__Records from a data collection__.
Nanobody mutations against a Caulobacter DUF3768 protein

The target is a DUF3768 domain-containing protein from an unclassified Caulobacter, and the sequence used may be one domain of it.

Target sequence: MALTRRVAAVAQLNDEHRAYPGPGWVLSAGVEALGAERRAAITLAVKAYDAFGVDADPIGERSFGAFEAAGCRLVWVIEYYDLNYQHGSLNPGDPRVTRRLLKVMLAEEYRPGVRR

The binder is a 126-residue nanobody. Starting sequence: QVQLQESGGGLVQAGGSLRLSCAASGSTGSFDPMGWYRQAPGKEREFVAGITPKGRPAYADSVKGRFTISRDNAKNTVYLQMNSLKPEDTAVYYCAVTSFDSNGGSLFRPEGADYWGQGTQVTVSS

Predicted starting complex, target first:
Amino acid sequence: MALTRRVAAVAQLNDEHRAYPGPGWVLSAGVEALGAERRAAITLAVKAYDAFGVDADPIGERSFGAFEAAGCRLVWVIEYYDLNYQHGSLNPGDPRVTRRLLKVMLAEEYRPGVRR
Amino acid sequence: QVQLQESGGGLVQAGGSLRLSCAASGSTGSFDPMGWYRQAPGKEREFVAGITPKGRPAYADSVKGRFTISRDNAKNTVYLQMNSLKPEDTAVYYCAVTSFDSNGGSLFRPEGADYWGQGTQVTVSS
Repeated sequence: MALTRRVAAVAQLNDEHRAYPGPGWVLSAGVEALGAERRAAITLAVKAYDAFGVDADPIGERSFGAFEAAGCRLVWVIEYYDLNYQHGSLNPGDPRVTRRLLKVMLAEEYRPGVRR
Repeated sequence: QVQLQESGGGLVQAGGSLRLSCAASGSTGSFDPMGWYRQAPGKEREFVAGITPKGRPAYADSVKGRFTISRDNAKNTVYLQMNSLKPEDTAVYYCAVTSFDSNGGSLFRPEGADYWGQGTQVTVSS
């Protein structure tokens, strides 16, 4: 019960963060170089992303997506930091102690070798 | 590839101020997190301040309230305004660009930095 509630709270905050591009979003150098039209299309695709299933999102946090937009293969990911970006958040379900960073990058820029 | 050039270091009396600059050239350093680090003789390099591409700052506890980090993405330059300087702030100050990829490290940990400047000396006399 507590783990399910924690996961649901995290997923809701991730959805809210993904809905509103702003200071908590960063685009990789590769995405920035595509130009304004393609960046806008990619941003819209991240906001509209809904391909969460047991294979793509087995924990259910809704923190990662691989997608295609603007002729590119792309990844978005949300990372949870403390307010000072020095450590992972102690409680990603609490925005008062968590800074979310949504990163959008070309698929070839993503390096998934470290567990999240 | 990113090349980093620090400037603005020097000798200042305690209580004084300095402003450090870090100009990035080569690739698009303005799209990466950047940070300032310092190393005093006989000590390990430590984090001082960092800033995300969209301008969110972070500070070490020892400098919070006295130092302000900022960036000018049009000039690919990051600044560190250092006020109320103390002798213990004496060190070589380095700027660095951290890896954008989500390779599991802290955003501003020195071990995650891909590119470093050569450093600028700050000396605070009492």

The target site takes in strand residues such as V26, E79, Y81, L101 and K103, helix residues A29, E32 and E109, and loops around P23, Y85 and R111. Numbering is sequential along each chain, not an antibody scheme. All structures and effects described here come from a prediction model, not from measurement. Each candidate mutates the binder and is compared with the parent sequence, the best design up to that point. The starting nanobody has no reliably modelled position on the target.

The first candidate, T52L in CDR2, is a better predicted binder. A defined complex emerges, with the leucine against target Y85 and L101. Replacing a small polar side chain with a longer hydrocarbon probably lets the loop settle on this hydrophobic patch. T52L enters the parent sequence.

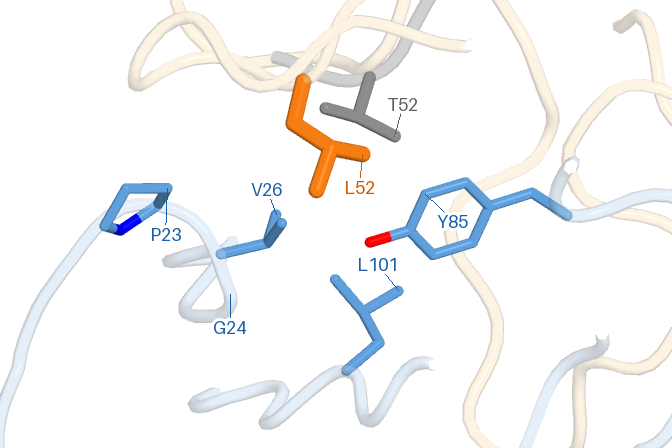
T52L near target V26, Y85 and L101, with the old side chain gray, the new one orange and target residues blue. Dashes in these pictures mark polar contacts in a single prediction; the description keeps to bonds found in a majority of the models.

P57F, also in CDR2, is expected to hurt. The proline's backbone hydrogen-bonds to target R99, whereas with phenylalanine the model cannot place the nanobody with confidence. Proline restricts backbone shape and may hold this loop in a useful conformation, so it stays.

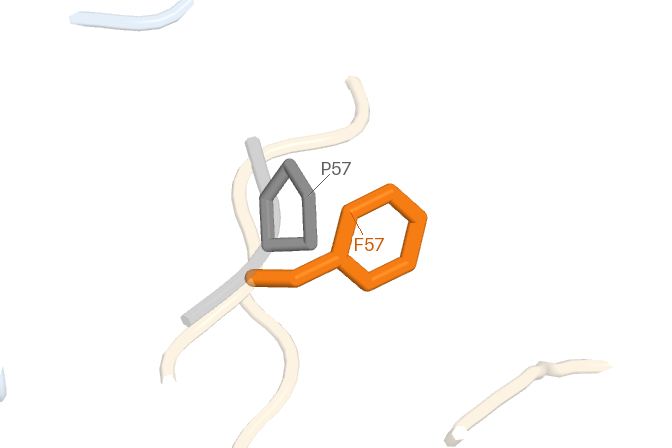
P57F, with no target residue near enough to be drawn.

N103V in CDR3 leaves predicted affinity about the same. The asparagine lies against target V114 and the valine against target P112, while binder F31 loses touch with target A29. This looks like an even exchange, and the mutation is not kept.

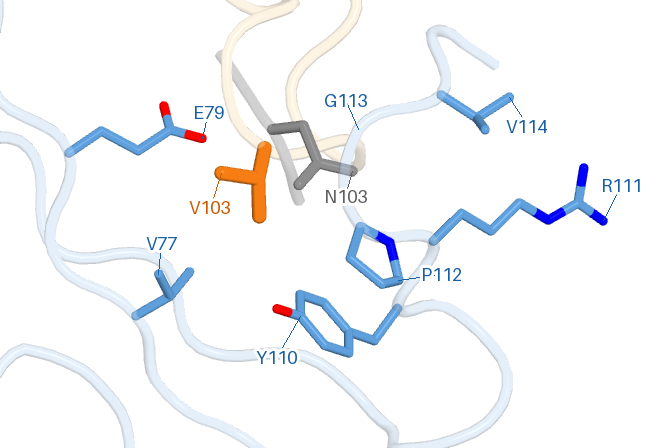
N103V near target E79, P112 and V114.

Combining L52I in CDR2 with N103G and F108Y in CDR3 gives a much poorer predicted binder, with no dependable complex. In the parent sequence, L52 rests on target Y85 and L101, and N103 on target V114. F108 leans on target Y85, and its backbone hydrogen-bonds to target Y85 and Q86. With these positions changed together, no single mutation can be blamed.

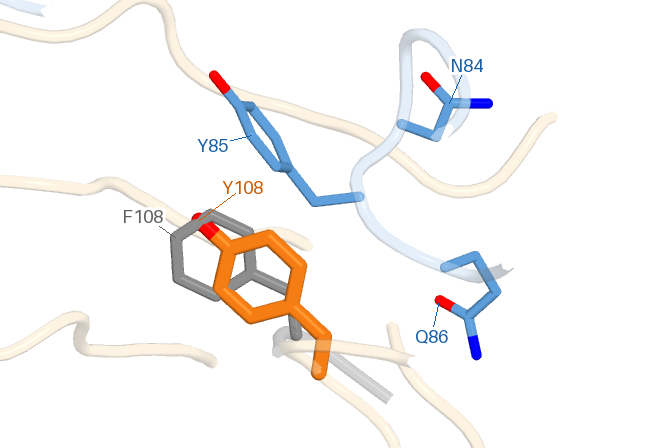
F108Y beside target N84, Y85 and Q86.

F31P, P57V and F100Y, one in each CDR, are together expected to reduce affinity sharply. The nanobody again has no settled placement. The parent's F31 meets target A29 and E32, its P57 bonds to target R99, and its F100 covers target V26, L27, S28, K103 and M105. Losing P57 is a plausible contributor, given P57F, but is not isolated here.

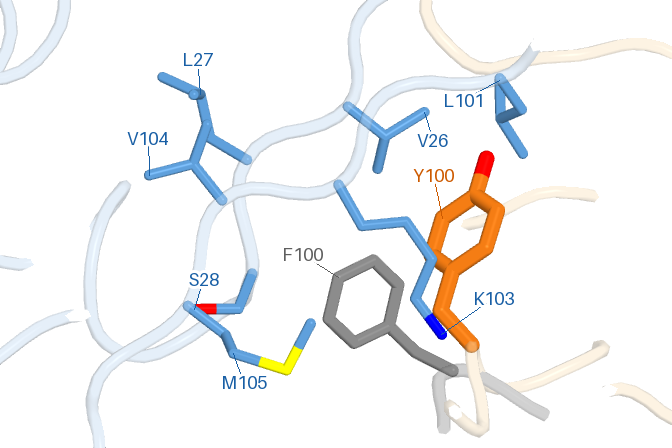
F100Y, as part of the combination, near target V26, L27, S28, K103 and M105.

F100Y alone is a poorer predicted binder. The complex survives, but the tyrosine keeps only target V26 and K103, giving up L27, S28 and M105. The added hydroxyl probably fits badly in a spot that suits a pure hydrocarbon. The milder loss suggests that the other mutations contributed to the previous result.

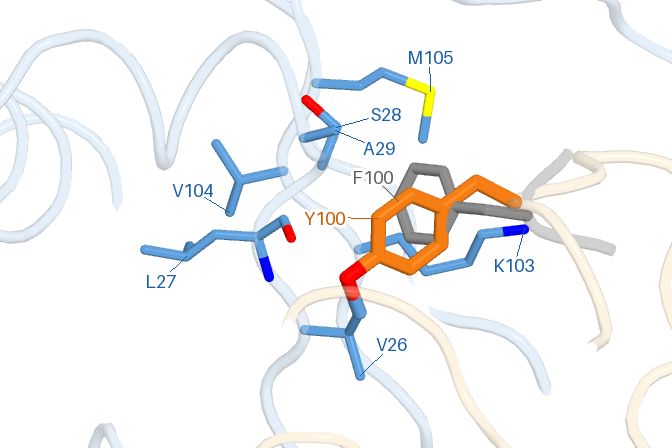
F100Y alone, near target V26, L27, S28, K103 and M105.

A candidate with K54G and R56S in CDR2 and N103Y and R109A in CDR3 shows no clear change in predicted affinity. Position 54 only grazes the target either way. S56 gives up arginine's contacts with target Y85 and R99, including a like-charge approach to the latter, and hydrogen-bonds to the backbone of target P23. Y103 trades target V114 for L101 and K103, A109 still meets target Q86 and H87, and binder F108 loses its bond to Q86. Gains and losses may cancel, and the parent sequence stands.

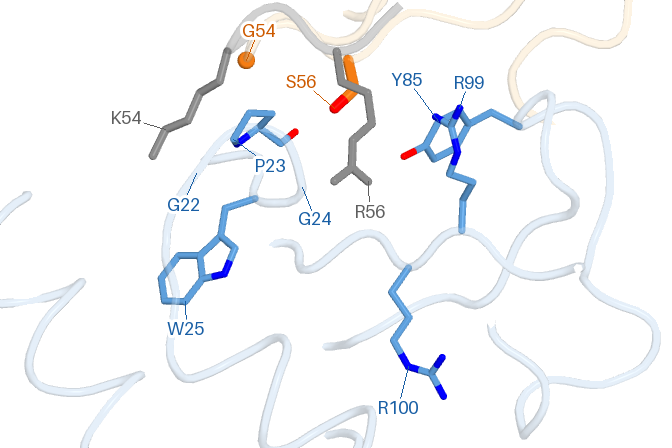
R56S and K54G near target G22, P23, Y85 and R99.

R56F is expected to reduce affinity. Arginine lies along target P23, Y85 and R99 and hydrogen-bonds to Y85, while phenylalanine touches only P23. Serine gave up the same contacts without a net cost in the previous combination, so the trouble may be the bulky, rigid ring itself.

* * *

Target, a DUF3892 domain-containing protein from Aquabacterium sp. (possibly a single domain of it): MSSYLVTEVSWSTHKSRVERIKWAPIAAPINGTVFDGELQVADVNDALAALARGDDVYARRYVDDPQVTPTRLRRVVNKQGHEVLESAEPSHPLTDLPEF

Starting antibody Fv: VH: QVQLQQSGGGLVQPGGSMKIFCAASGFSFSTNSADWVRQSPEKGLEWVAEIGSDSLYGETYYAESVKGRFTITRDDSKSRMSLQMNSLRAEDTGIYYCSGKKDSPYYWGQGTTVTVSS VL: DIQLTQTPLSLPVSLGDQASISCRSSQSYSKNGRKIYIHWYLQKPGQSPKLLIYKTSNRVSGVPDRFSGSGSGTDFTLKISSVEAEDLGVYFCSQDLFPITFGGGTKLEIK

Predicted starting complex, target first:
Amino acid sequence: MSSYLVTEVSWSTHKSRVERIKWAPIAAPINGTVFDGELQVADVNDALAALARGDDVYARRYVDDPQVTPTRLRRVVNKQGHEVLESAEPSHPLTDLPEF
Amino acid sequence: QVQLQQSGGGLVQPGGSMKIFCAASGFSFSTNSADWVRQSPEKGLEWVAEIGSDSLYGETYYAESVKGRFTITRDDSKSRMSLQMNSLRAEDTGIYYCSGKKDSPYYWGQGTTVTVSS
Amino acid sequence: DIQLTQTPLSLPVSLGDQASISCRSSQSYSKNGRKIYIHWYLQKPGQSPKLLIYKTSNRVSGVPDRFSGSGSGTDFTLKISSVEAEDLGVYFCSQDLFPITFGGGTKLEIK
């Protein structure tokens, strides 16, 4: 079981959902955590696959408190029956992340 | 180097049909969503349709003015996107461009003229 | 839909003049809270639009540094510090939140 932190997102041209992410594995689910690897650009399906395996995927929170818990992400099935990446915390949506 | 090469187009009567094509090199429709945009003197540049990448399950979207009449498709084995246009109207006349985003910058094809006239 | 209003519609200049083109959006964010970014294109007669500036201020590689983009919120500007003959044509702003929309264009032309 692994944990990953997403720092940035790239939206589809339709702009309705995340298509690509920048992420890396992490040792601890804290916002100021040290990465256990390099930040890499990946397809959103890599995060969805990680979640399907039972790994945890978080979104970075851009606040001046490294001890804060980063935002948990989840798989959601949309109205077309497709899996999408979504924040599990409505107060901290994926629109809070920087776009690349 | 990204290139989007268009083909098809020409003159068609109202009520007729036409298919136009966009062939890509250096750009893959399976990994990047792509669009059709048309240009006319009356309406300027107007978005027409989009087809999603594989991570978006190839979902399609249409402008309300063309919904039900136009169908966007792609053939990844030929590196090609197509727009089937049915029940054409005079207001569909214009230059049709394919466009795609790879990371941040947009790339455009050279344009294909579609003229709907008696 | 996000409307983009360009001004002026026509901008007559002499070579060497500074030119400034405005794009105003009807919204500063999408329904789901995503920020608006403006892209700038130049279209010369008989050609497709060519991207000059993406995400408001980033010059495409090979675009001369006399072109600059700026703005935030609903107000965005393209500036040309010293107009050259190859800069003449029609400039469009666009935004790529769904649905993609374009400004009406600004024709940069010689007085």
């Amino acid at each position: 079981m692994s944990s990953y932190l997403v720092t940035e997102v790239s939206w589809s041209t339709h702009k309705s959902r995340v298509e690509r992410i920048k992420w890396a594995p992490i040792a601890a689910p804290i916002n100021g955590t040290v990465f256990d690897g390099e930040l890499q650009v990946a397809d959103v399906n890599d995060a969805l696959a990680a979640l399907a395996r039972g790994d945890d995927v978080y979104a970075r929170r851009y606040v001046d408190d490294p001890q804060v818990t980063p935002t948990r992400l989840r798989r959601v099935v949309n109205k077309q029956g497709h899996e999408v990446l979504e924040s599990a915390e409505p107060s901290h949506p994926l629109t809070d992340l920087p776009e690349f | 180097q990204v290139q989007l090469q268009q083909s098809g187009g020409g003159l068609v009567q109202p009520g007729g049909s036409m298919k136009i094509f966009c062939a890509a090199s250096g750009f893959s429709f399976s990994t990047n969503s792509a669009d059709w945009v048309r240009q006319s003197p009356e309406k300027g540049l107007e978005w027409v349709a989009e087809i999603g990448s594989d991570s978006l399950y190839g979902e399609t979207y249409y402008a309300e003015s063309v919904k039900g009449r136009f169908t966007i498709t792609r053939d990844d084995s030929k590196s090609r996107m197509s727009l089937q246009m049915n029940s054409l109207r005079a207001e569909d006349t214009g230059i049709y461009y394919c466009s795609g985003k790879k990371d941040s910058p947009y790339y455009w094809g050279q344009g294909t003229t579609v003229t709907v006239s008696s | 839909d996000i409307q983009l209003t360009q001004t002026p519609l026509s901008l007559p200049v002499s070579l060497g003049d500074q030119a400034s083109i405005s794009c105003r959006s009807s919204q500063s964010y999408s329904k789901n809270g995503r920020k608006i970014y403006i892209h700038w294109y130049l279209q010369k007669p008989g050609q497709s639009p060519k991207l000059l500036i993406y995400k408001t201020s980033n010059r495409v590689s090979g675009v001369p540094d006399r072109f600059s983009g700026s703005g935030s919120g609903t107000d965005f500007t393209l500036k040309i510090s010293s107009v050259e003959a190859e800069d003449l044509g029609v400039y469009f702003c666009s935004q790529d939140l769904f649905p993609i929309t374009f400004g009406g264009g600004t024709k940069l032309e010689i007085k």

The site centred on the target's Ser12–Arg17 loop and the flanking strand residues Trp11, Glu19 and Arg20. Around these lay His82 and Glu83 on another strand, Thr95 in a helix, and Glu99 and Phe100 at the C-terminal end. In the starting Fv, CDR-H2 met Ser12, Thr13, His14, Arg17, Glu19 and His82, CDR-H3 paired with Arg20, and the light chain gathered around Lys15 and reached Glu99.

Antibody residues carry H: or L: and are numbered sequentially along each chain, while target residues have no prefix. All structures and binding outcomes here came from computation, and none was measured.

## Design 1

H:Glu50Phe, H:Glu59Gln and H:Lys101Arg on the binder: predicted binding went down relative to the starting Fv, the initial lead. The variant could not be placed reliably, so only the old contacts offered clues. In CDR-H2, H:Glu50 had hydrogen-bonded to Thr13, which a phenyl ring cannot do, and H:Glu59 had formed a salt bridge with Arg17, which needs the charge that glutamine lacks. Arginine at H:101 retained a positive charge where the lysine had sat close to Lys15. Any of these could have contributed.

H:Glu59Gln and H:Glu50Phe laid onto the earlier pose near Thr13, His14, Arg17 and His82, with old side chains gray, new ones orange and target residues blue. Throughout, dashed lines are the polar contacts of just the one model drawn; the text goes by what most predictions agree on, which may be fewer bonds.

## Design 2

__Task description__.
Which lines of the records above contain the word "Caulobacter"? Report each one in full.

__The completed task__.
Nanobody mutations against a Caulobacter DUF3768 protein
The target is a DUF3768 domain-containing protein from an unclassified Caulobacter, and the sequence used may be one domain of it.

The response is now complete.